BGH Beschluss v. - 4 StR 347/23

Wirksamkeit einer Rechtsmittelbeschränkung; Überwiegen eines Hangs als Hauptursache für Anlasstat

Gesetze: § 64 S 2 StGB, § 67 Abs 2 StGB, § 67 Abs 5 StGB

Instanzenzug: LG Frankenthal Az: 2 KLs 5201 Js 40654/22

Gründe

1Das Landgericht hat den Angeklagten wegen Raubes, „vorsätzlicher Körperverletzung in zwei Fällen, davon in einem Fall in Tateinheit mit einem Verstoß gegen das WaffG und Bedrohung in Tatmehrheit mit einem weiteren Verstoß gegen das WaffG“ unter Einbeziehung der Strafe aus einer rechtskräftigen Vorverurteilung zu einer Gesamtfreiheitsstrafe von vier Jahren verurteilt. Wegen „vorsätzlicher“ Körperverletzung in drei Fällen, davon in einem Fall in Tateinheit mit Sachbeschädigung, sowie wegen vorsätzlicher Trunkenheit im Verkehr in zwei Fällen, davon in einem Fall in Tateinheit mit gefährlicher Körperverletzung, hat es ihn zu einer weiteren Gesamtfreiheitsstrafe von einem Jahr und neun Monaten verurteilt. Zudem hat das Landgericht die Unterbringung des Angeklagten in einer Entziehungsanstalt mit einem „Vorwegvollzug von einem Jahr und neun Monaten“ angeordnet und gegen ihn eine einjährige Sperrfrist für die Erteilung einer Fahrerlaubnis verhängt. Die auf die Bestimmung der Dauer des Vorwegvollzugs beschränkte Revision des Angeklagten erfasst auch die Unterbringungsanordnung und hat in diesem Anfechtungsumfang Erfolg (§ 349 Abs. 4 StPO).
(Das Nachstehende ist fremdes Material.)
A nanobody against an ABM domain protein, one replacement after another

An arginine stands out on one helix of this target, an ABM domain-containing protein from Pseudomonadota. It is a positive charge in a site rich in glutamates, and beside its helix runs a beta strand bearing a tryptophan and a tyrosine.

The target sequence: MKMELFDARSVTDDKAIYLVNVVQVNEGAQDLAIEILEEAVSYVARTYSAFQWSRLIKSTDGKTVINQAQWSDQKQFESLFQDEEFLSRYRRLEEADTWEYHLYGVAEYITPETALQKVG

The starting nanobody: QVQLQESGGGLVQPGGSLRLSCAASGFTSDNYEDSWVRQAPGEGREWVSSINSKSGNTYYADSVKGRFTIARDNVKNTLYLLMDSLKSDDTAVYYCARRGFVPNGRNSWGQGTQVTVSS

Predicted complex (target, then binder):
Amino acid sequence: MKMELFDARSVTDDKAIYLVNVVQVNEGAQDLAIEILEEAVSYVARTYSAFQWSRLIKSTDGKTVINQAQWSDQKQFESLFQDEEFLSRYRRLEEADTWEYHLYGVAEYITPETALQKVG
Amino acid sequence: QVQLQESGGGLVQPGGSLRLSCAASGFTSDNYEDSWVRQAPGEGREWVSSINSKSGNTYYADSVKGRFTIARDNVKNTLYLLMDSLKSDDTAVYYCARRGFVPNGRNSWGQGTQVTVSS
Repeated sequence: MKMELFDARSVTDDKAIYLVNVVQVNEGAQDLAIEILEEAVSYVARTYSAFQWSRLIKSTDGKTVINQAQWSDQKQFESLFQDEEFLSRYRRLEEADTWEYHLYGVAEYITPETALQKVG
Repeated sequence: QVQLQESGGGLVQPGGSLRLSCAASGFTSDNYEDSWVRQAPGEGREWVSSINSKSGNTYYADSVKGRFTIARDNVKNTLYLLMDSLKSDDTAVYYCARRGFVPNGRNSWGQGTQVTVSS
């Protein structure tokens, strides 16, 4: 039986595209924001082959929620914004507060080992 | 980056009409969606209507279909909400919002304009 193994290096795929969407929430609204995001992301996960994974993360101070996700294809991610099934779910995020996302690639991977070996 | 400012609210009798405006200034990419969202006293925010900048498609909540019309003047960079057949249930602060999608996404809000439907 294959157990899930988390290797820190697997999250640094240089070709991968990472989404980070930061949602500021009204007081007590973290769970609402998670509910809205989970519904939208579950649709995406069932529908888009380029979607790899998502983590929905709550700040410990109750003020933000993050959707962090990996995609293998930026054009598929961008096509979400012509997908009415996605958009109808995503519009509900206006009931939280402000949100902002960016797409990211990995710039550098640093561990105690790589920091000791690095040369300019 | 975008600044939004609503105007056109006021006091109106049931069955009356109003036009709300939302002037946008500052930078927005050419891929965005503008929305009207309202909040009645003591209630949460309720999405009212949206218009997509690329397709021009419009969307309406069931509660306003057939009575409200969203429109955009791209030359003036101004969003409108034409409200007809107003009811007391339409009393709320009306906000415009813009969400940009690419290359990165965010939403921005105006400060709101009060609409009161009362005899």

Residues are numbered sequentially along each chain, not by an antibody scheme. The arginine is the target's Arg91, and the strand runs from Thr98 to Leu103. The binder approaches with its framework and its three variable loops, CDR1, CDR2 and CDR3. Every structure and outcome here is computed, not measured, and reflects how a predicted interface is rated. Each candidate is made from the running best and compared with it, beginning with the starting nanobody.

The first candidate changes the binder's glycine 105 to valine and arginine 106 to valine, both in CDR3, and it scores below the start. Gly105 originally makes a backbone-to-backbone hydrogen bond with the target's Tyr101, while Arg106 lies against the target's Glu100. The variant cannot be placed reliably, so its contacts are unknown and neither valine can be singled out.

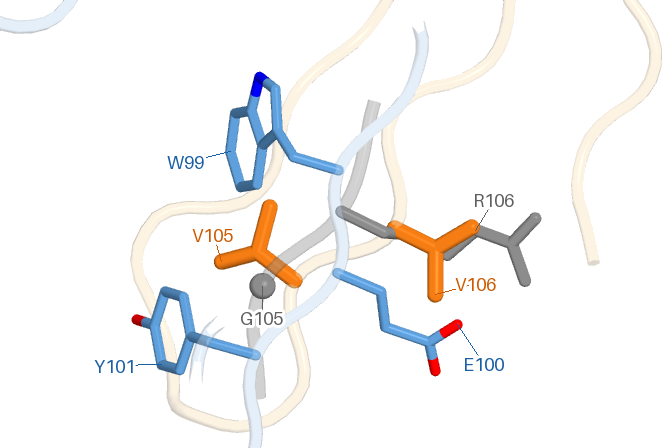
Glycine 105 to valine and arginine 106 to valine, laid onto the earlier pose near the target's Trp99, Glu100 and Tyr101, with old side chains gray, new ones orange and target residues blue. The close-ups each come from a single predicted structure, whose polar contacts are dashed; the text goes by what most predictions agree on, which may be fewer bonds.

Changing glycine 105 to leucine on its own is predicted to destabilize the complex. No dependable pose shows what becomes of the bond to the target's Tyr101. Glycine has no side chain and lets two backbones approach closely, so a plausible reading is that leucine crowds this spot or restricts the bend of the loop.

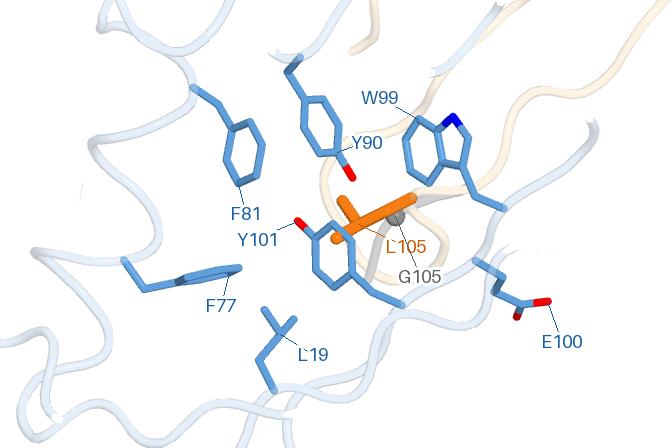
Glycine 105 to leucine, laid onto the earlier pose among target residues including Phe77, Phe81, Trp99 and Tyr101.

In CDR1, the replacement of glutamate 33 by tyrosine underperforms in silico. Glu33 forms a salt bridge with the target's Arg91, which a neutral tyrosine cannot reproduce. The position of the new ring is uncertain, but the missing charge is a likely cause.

21. Die grundsätzlich mögliche (vgl. ; Beschluss vom – 3 StR 458/21 Rn. 19) Revisionsbeschränkung auf die Dauer des Vorwegvollzugs eines Teils der Strafen vor der Unterbringung nach § 64 StGB ist unter den gegebenen Umständen unwirksam, soweit auch die Maßregelanordnung von der Anfechtung ausgenommen ist.

3a) Eine wirksame Rechtsmittelbeschränkung setzt nicht nur voraus, dass der nach dem Willen des Rechtsmittelführers allein angefochtene Entscheidungsteil losgelöst vom übrigen Urteilsinhalt selbständig geprüft und beurteilt werden kann (st. Rspr.; vgl. Rn. 6 mwN; Urteil vom – 1 StR 595/94, BGHSt 41, 57, 59; Urteil vom – 4 StR 126/10, BGHSt 55, 174, 175 f.), sondern erfordert auch, dass der nicht angegriffene Teil der Vorentscheidung so festgestellt und bewertet ist, dass er – unabänderlich und damit bindend geworden – eine hinreichend tragfähige Grundlage für eine eigenständige Entscheidung des Rechtsmittelgerichts zu bieten vermag (vgl. , BGHSt 62, 155 Rn. 19 mwN).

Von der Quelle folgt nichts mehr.